I shook my head. No more, merci
I wasn’t exactly merry, but I’d had enough wine to make me lighten up somewhat. Enough with the clichés, Nan, I cautioned myself. No more being blue in Paris. Gotta lose that “Azure-tay,” as Nat Cole sang.
So, back to work. I walked for a few blocks and then descended into the station called St. Sulpice. The crowds had disappeared. I set up and began to play
again. Not many passersby, but what did it matter? The sounds of my horn ricocheted hauntingly off the tiled walls. I felt almost as though I was in my own private city, the occasional visitor dropping a few francs into my case like a toll to enter the gates.
I played “Something to Live For” and another Ellington, “Come Sunday.”
I think what happened was, I pushed it too far. One minute I was playing the break on “Ill Wind,” my eyes closed, and the next moment I was seeing stars. I had thought I heard a kind of scuffling noise farther down the tunnel, but I was so wrapped up in playing I paid no attention.
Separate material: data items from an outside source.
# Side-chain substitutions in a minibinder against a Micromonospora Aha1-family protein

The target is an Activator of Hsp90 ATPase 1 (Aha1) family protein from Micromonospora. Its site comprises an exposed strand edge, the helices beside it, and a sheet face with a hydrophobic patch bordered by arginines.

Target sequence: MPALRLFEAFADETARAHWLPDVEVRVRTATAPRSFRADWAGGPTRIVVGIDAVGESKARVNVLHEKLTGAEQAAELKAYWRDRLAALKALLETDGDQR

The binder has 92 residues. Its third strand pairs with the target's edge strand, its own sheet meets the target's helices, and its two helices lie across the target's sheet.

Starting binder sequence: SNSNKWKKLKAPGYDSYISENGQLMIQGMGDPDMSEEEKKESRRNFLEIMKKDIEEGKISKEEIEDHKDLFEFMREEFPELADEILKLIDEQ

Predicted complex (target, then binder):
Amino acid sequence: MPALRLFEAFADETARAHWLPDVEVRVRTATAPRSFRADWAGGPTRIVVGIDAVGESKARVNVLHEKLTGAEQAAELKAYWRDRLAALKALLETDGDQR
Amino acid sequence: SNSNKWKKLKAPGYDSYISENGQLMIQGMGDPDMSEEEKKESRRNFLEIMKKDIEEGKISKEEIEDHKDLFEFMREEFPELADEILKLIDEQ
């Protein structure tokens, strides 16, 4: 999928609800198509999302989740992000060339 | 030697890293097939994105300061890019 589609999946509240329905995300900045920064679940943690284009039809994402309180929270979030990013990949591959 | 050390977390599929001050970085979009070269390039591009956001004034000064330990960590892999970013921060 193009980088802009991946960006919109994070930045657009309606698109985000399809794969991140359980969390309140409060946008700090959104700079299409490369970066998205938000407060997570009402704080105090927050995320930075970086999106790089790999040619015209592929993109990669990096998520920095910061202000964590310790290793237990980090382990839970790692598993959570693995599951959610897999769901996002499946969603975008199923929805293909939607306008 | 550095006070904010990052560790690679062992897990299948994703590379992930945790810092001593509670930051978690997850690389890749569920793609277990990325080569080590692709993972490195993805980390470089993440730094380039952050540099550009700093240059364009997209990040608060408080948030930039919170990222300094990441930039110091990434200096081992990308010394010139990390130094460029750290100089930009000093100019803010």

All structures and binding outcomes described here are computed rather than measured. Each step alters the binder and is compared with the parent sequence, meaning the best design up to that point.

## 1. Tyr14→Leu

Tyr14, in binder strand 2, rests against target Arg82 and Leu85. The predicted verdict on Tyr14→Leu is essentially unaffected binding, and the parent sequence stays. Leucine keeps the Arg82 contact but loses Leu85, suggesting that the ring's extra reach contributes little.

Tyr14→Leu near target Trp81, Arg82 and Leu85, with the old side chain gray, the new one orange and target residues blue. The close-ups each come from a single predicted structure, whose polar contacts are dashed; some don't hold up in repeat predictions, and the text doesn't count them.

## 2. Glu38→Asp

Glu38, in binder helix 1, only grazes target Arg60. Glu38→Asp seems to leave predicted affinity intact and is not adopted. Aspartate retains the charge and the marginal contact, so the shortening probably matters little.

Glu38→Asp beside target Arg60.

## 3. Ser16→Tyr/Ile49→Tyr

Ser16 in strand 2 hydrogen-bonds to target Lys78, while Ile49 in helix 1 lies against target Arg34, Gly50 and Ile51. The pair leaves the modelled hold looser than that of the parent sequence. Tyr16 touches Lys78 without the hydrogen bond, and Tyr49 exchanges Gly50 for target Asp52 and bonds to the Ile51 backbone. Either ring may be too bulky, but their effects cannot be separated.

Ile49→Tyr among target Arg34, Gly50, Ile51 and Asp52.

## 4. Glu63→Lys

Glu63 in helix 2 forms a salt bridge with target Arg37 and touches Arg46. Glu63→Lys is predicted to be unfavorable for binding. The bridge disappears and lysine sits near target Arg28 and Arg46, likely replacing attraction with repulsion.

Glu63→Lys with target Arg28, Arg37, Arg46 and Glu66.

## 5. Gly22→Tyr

All I know is that suddenly they were on me: two white guys in denim and swastika-ed leather, short haircuts, bad teeth. And one of them was banging my head against the tiles.
I began to flail around, hit out blindly, but my fists never connected with anything. I became dimly aware of shouting—somewhere far off—and then I heard a ripping sound. They were tearing the pockets off my jeans, going after my money, I guess. The instrument case must have gotten overturned, because the few coins that had been inside it, I heard rolling up the tunnel floor. Someone was pulling at the strap of the sax now, but it was all twisted around my head. I heard the unmistakable epithet, negre, spoken through clenched teeth as I took a blow to the face. I once saw a film clip of Thelonious Monk playing at the Five Spot in New York. When the spirit moved him, he got up from the piano and spun himself around madly, like a holy drunk. That’s how I felt right then, as if someone had set me spinning, like Monk, and I was never going to stop.
My head and heart were drumming hard. I raised my hands to cover my ears. Something on my face. Something on my hands. Wet. That was blood. Blood! Was I cut up?
So this is how it ends, I thought fleetingly. Me beaten to death by skinheads. Aunt Viv starves to death in a back alley or rots in prison. Mother, grief stricken, carted off screaming to the insane asylum. Daddy, riddled with guilt, commits suicide. Negro angst turned Wagnerian.